Well, one day last week when we were driving back from a field site I was talking about having gone to the quilt show here in town and about how I did some quilting. She didn't say anything at the moment but came in this morning with a good-sized bag of items her grandmother had left - some finished blocks, some pieces cut for blocks (some look like feedsack prints), lots of patterns, some designs drawn out on stationery from the M-K-T Brotherhood of Locomotive Engineers. (I don't know how old it is, but it's probably not super old, as there are ZIP codes on the stationery, and I think those started up in the 60s). There's even a large old embroidery-transfer design for a peacock with a sort of Asian-style background. (If I want to use it I will probably wind up needing to trace it, as the transfer dye has bled to blank areas of the paper over the years).

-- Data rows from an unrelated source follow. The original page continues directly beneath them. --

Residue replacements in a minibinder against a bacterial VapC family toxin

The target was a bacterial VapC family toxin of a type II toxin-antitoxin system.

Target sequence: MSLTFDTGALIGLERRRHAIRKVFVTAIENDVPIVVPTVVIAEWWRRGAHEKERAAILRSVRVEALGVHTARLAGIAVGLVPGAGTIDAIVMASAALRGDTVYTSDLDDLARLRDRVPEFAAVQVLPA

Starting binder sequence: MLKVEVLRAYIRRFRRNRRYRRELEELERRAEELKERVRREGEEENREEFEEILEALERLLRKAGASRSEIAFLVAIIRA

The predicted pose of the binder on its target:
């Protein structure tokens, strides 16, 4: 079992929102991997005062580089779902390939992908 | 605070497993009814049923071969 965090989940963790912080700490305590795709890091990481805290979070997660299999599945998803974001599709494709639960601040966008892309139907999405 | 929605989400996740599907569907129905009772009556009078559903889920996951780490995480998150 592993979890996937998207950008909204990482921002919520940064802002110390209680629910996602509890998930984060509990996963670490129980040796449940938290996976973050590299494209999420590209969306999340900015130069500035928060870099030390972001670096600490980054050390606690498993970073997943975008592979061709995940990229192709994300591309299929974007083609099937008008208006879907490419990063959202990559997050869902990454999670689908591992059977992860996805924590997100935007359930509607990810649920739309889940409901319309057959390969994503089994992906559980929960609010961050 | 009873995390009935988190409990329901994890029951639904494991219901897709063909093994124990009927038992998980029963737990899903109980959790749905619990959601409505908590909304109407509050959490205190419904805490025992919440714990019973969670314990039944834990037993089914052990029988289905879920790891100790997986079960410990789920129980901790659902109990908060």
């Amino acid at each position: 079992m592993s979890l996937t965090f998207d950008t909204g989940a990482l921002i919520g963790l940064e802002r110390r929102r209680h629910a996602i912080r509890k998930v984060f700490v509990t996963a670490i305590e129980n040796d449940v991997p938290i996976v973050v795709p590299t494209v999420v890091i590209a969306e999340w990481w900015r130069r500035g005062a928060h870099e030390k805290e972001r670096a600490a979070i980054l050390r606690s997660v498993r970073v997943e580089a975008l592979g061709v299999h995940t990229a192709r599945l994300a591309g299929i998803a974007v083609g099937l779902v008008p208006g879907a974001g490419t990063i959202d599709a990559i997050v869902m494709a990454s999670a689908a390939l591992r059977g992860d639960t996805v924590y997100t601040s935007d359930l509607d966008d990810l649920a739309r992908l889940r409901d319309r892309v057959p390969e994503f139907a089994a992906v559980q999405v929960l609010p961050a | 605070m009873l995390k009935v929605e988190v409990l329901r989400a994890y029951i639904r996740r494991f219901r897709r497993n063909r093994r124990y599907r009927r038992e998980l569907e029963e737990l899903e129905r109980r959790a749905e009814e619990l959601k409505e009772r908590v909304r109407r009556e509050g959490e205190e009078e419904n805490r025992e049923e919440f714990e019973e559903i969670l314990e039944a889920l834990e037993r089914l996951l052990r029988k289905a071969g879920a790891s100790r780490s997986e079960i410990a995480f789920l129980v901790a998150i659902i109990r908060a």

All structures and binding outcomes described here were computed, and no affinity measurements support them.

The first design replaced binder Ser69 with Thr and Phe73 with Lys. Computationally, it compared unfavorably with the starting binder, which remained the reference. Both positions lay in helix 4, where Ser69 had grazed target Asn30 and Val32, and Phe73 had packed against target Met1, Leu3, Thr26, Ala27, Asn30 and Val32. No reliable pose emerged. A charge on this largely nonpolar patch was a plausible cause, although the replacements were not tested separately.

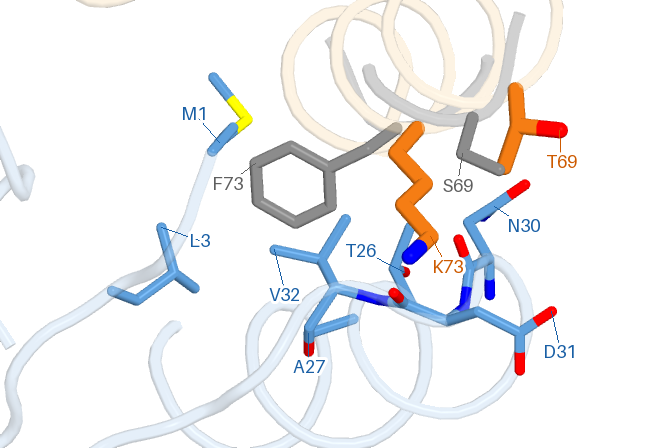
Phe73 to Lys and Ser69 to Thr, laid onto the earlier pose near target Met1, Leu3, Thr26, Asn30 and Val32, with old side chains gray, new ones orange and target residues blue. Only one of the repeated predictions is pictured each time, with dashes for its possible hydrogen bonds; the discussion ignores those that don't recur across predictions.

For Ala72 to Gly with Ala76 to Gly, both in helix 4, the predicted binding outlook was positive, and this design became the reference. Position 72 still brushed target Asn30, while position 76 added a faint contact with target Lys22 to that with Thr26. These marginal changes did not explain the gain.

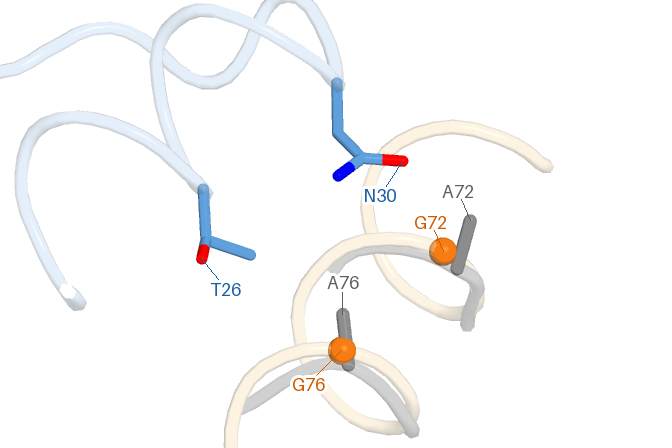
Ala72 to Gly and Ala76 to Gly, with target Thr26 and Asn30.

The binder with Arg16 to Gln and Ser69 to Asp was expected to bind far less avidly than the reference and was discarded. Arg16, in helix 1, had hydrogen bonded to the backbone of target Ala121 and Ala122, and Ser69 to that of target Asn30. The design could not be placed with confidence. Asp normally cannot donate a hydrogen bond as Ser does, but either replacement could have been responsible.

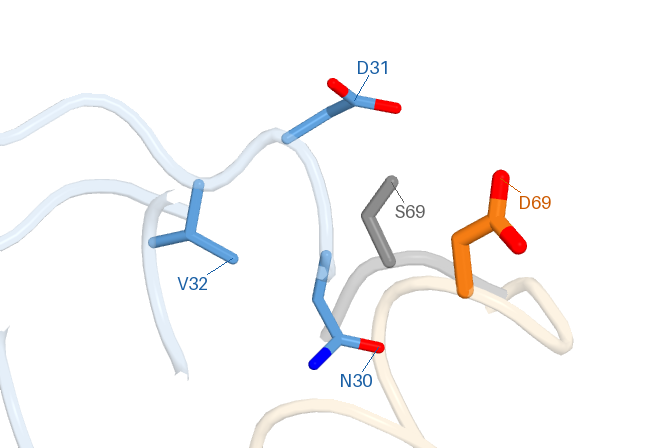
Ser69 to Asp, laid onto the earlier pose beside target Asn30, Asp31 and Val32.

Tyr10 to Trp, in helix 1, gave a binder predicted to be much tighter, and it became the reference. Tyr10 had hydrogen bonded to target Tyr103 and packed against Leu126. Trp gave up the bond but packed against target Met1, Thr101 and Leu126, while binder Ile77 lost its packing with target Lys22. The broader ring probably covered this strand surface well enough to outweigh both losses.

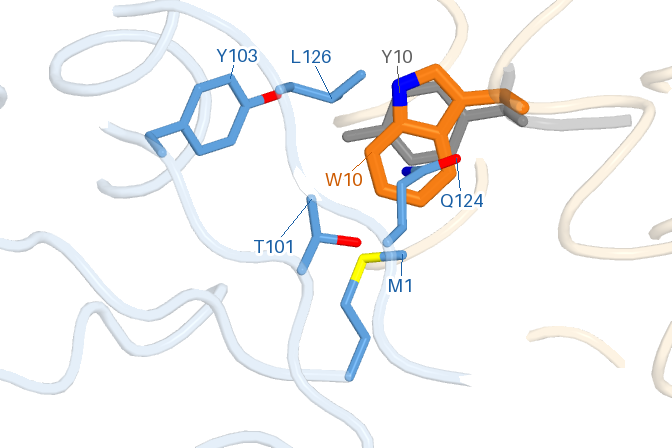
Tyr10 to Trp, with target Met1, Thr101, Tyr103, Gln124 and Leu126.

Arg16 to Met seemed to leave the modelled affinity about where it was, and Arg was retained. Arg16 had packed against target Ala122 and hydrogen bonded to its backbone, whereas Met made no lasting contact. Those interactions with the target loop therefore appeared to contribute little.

I will have to go through all of it and look at it (and possibly air it out a bit; my student is a smoker) but it looks like there's some wonderful stuff there.
I was exclaiming over it and thanking her and she kind of shrugged and said, "There's no one in my family who would be even interested in it. And I don't really sew myself, and I won't have much room..." So I'm now the steward of yet another person's quilt history. I don't mind that at all. I might try to finish up (hand sewing; her grandmother had hand-sewn the blocks that are together) the unfinished blocks.
Another thing I'm contemplating: taking one of the finished blocks, handquilting it, making it into a throw-pillow top, and giving it to her as a graduation present (she is supposed to graduate in December). I don't know if she'd want something like that in her new smaller quarters, but it might be a nice memento of her grandmother. I already see one block in there that would be nice for that.
I'll post photos of some of the blocks once I've gone through them. Some look like 60s-era fabric, some look earlier. (The block I'm thinking of doing up into a pillow for my student looks like earlier fabric.)
2 comments:
Making one of the quilt blocks into a pillow is a great idea! There has to be room for a pillow even if her quarters are self-contained. No doubt, she'll enjoy and value 1the memento of her grandmother in time to come even if she doesn't right now.
What a wonderful meeting of interests. Your student is an admirable person (for her intentions and will to implement them).
The pillow is a nice gesture - but I would first make inquiries from the student...in a casual, roundabout way. If she's so set onto stripping herself off possessions she might not use the pillow (even if appreciate the gift). May I suggest framing the block instead? 2D object takes less space than 3D and it could be hang on the wall even in tiny quarters.
I am so envious of your new old glass rolling pin!